> Task
What lines in the records below hold the string "predictions"? Please show them.

> Exercise material
# # # # #

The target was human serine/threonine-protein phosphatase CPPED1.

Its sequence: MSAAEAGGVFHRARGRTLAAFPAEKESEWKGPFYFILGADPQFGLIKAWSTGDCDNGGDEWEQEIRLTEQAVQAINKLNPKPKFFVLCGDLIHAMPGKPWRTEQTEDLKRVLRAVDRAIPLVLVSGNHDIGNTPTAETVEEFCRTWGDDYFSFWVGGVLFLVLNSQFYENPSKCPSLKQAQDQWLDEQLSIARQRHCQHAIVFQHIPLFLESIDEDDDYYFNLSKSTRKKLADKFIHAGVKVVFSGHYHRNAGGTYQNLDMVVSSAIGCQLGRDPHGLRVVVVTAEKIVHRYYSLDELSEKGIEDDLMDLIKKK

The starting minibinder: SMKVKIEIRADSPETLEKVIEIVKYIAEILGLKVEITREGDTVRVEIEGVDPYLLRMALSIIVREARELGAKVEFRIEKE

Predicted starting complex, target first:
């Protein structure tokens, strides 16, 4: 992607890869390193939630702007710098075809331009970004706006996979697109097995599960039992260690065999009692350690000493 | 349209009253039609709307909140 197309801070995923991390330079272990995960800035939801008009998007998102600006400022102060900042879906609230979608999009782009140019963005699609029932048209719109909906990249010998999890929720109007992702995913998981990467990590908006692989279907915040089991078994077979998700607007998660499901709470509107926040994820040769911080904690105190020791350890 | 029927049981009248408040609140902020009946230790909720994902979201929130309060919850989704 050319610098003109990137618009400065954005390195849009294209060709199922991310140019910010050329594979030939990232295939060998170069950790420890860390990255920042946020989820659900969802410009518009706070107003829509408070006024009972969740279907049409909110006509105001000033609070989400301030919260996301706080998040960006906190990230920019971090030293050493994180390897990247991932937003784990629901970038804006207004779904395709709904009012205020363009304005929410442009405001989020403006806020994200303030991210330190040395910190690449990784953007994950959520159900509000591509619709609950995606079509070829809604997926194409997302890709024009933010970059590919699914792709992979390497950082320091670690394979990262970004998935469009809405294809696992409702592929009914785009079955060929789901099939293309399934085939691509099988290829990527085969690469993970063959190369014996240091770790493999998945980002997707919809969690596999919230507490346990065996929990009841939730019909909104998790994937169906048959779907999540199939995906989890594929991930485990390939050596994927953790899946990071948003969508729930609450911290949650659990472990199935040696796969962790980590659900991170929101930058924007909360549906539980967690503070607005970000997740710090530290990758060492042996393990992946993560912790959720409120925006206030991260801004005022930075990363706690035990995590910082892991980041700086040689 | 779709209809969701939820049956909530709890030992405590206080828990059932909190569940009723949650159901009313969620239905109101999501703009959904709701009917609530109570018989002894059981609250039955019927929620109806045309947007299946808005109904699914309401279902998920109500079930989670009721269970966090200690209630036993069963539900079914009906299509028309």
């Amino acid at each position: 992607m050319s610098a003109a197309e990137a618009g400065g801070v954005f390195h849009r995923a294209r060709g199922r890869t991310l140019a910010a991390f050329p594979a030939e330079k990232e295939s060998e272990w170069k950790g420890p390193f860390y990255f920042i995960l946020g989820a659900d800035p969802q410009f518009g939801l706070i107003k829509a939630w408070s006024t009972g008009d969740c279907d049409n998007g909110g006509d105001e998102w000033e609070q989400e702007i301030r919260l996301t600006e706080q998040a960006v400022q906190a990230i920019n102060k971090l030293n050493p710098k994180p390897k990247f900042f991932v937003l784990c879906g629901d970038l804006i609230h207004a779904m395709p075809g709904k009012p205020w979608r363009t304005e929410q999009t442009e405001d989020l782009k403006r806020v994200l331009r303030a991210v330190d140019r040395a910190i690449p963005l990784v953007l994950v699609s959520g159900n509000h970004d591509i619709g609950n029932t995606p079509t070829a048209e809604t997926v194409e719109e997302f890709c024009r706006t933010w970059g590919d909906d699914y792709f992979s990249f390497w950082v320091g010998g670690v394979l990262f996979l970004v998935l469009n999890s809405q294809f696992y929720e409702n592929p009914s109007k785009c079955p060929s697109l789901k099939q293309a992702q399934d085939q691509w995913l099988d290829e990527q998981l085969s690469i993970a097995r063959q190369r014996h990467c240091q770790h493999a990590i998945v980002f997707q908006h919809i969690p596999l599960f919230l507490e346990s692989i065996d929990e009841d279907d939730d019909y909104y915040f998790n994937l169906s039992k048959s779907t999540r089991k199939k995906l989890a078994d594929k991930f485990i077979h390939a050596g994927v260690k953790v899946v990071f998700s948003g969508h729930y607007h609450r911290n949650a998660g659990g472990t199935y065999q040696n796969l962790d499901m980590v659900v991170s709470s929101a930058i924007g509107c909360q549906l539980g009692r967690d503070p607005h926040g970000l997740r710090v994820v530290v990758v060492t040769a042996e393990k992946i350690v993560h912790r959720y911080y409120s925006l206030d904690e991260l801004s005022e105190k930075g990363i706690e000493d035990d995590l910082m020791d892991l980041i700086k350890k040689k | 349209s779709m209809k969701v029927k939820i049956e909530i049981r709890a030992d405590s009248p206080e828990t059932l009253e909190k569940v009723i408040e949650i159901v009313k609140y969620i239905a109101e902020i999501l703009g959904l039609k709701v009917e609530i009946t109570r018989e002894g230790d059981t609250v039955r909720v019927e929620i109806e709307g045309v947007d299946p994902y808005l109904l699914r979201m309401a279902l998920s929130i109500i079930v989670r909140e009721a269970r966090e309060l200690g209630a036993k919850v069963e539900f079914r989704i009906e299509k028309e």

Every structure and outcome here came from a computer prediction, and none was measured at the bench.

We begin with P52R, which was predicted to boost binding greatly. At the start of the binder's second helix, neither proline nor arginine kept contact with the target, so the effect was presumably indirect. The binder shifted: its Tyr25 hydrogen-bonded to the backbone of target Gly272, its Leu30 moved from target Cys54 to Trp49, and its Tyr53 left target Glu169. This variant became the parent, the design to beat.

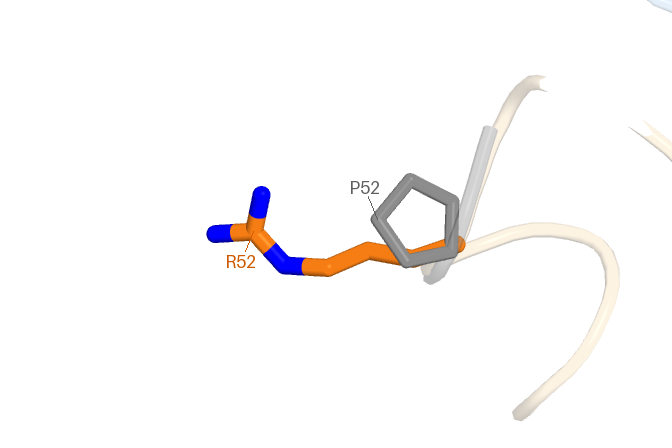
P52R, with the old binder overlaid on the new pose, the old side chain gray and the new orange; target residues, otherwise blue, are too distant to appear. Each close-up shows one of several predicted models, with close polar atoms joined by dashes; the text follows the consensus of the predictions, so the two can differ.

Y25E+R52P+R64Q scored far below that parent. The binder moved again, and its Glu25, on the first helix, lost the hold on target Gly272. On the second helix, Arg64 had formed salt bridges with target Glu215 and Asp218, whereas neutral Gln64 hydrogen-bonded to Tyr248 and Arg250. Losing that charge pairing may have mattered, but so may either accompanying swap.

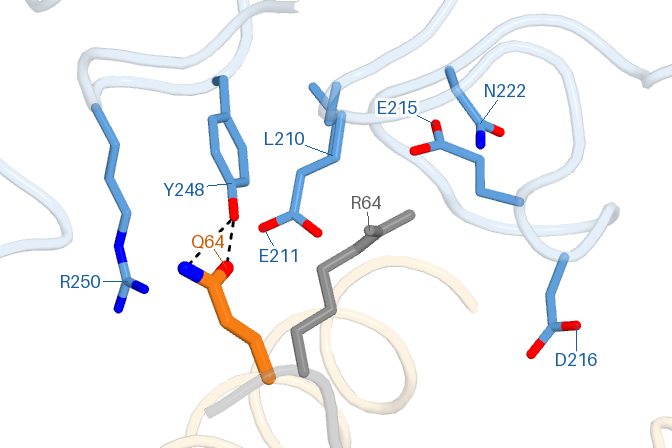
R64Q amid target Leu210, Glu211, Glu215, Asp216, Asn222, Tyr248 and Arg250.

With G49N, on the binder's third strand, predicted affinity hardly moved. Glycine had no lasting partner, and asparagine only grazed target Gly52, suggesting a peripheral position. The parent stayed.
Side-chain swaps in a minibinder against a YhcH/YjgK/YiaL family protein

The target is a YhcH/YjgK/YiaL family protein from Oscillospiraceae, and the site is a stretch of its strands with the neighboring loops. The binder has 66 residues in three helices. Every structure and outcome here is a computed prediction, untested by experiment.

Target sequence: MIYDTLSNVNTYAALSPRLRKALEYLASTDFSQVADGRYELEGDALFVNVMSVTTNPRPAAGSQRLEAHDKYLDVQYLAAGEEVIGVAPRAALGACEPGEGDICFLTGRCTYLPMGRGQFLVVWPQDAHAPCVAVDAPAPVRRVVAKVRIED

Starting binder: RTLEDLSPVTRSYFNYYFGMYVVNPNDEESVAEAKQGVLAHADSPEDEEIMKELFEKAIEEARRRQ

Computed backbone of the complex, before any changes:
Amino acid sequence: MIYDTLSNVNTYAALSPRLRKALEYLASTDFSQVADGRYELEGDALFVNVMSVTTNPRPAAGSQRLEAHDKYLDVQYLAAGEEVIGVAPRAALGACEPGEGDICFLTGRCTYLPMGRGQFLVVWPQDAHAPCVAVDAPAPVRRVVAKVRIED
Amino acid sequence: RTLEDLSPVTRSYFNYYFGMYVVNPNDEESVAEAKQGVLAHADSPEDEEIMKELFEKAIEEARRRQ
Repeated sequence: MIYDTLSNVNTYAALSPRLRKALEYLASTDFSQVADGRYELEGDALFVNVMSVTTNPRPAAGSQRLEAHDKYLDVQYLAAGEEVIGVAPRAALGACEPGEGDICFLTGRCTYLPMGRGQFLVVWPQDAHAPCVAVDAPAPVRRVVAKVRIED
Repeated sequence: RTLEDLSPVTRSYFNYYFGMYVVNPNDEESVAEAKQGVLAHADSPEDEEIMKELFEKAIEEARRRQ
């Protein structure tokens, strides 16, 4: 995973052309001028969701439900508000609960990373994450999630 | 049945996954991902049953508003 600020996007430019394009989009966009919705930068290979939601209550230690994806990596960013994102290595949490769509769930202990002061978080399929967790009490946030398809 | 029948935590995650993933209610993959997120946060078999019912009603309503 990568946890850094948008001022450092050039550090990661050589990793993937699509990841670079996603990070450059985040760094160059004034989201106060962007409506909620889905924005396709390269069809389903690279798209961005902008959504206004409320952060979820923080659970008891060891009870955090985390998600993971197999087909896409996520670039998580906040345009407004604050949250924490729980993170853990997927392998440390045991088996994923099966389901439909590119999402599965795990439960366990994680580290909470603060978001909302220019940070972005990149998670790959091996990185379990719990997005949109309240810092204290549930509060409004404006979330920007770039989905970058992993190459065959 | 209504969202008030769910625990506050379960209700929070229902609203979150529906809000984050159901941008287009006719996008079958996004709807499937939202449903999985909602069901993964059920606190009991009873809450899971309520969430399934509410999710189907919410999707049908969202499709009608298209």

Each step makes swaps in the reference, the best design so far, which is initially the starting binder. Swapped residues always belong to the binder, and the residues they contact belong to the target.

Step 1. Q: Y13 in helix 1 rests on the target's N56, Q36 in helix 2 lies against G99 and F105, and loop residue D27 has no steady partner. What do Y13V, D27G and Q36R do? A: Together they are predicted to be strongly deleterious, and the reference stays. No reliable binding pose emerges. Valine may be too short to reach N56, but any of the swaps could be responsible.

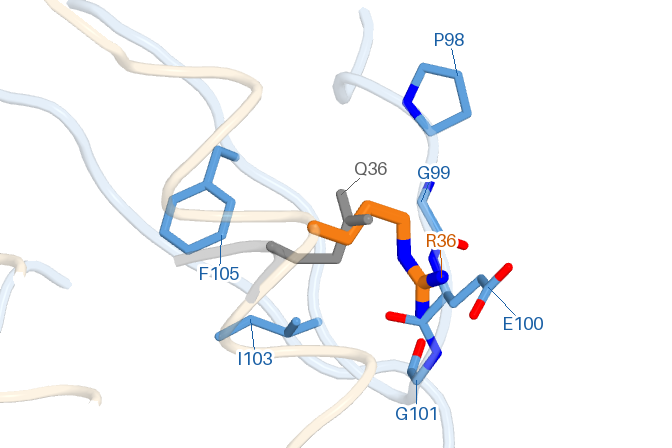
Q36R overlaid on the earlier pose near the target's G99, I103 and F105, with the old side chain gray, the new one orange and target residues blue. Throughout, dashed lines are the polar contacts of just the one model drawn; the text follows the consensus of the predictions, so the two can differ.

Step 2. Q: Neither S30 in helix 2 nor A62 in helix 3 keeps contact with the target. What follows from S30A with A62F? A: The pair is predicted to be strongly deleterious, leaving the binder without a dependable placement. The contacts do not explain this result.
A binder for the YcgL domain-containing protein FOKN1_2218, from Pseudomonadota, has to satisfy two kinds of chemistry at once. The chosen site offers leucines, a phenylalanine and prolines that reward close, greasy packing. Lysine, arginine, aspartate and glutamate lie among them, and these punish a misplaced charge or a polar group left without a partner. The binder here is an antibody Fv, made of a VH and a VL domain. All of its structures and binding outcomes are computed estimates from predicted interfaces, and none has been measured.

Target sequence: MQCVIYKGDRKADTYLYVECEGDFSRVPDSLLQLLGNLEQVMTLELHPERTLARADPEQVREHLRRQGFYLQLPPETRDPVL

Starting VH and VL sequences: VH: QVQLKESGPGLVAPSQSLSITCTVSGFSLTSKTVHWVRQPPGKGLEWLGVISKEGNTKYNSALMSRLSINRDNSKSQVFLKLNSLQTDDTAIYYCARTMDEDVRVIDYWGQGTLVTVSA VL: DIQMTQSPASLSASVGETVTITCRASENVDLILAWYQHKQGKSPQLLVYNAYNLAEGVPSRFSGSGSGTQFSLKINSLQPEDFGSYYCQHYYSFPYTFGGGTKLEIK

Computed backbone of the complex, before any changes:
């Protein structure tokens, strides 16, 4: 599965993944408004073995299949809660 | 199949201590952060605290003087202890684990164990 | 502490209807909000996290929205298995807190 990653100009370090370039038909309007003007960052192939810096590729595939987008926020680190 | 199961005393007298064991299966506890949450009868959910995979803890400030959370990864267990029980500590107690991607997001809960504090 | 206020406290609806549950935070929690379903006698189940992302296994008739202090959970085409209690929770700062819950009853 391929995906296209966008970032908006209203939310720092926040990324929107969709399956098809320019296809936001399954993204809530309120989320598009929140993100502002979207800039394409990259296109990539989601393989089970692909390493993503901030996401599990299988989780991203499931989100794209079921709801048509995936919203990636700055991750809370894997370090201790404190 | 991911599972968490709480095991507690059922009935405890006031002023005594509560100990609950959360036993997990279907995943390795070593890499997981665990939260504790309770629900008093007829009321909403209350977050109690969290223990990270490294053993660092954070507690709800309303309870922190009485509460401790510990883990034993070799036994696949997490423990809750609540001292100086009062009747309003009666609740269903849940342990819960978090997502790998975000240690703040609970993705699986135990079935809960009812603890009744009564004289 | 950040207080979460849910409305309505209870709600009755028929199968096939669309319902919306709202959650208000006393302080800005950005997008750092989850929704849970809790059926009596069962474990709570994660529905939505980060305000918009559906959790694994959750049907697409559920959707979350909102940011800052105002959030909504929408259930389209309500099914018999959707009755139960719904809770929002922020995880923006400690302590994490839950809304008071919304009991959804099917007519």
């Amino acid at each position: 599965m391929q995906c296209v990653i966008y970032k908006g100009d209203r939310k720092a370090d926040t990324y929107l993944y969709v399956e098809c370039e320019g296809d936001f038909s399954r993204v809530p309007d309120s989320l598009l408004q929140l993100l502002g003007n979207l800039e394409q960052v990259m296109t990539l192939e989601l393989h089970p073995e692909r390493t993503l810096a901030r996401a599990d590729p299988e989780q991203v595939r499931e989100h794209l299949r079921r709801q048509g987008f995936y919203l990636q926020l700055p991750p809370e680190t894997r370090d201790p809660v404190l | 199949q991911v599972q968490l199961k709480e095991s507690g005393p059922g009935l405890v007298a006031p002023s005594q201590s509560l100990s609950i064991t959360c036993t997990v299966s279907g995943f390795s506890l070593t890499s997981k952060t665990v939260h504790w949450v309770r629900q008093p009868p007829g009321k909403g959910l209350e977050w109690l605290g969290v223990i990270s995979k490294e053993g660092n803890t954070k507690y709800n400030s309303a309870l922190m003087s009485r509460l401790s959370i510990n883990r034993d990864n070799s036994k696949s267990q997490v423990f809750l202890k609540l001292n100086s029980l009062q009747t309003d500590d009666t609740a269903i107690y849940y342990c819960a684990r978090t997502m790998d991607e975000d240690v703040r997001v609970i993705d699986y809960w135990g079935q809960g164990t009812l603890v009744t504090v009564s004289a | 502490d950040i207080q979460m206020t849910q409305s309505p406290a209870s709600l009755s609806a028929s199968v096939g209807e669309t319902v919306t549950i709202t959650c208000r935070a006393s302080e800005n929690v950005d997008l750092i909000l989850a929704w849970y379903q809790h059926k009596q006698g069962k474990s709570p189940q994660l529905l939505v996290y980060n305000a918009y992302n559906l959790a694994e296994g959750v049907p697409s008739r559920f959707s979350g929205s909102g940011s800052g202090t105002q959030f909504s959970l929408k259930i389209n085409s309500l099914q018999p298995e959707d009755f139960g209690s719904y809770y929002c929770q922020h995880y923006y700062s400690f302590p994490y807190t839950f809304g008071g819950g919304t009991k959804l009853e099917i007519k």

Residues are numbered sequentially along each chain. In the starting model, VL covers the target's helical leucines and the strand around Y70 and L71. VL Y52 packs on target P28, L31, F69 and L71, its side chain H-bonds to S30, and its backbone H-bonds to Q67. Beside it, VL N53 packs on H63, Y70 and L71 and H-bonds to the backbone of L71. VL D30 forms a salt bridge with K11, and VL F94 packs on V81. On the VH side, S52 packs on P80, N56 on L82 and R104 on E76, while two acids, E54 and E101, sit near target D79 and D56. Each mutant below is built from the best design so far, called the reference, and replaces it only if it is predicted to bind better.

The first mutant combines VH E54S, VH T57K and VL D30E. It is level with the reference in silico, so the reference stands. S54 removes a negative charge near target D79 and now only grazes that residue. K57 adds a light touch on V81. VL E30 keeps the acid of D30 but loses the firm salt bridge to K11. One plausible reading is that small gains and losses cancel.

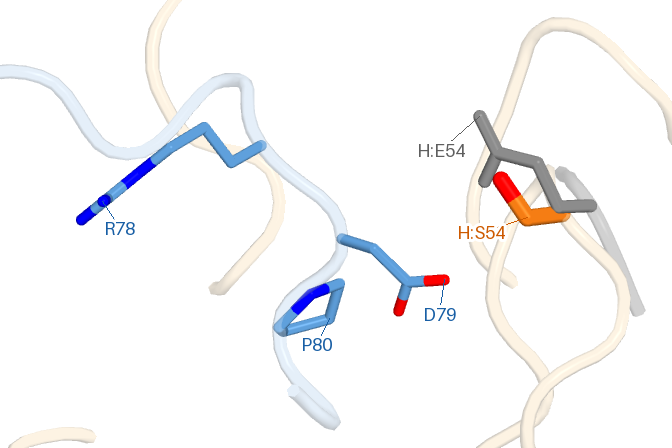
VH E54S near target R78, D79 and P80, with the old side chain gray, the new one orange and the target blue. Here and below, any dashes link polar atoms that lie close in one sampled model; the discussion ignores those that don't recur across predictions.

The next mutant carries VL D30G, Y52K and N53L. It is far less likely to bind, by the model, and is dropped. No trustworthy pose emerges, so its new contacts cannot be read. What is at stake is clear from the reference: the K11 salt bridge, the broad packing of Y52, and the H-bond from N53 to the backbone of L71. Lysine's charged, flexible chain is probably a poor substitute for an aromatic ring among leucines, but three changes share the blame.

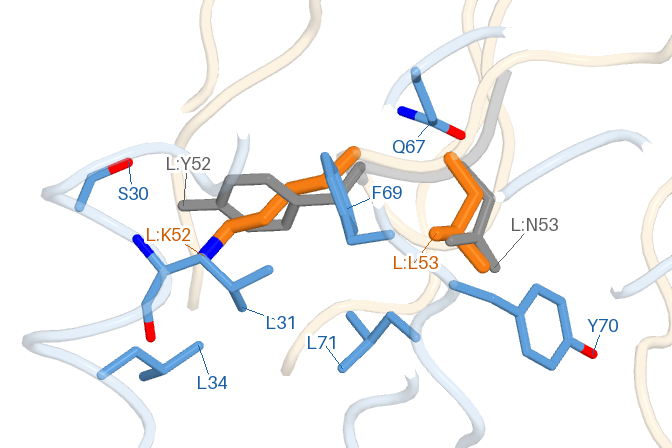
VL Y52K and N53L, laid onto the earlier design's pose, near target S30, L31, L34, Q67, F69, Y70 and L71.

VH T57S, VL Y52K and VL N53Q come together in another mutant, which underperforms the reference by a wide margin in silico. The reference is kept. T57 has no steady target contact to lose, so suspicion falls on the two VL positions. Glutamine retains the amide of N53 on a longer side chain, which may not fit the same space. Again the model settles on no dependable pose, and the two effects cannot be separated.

# # # # #

> Final answer
P52R, with the old binder overlaid on the new pose, the old side chain gray and the new orange; target residues, otherwise blue, are too distant to appear. Each close-up shows one of several predicted models, with close polar atoms joined by dashes; the text follows the consensus of the predictions, so the two can differ.
Q36R overlaid on the earlier pose near the target's G99, I103 and F105, with the old side chain gray, the new one orange and target residues blue. Throughout, dashed lines are the polar contacts of just the one model drawn; the text follows the consensus of the predictions, so the two can differ.
VH E54S near target R78, D79 and P80, with the old side chain gray, the new one orange and the target blue. Here and below, any dashes link polar atoms that lie close in one sampled model; the discussion ignores those that don't recur across predictions.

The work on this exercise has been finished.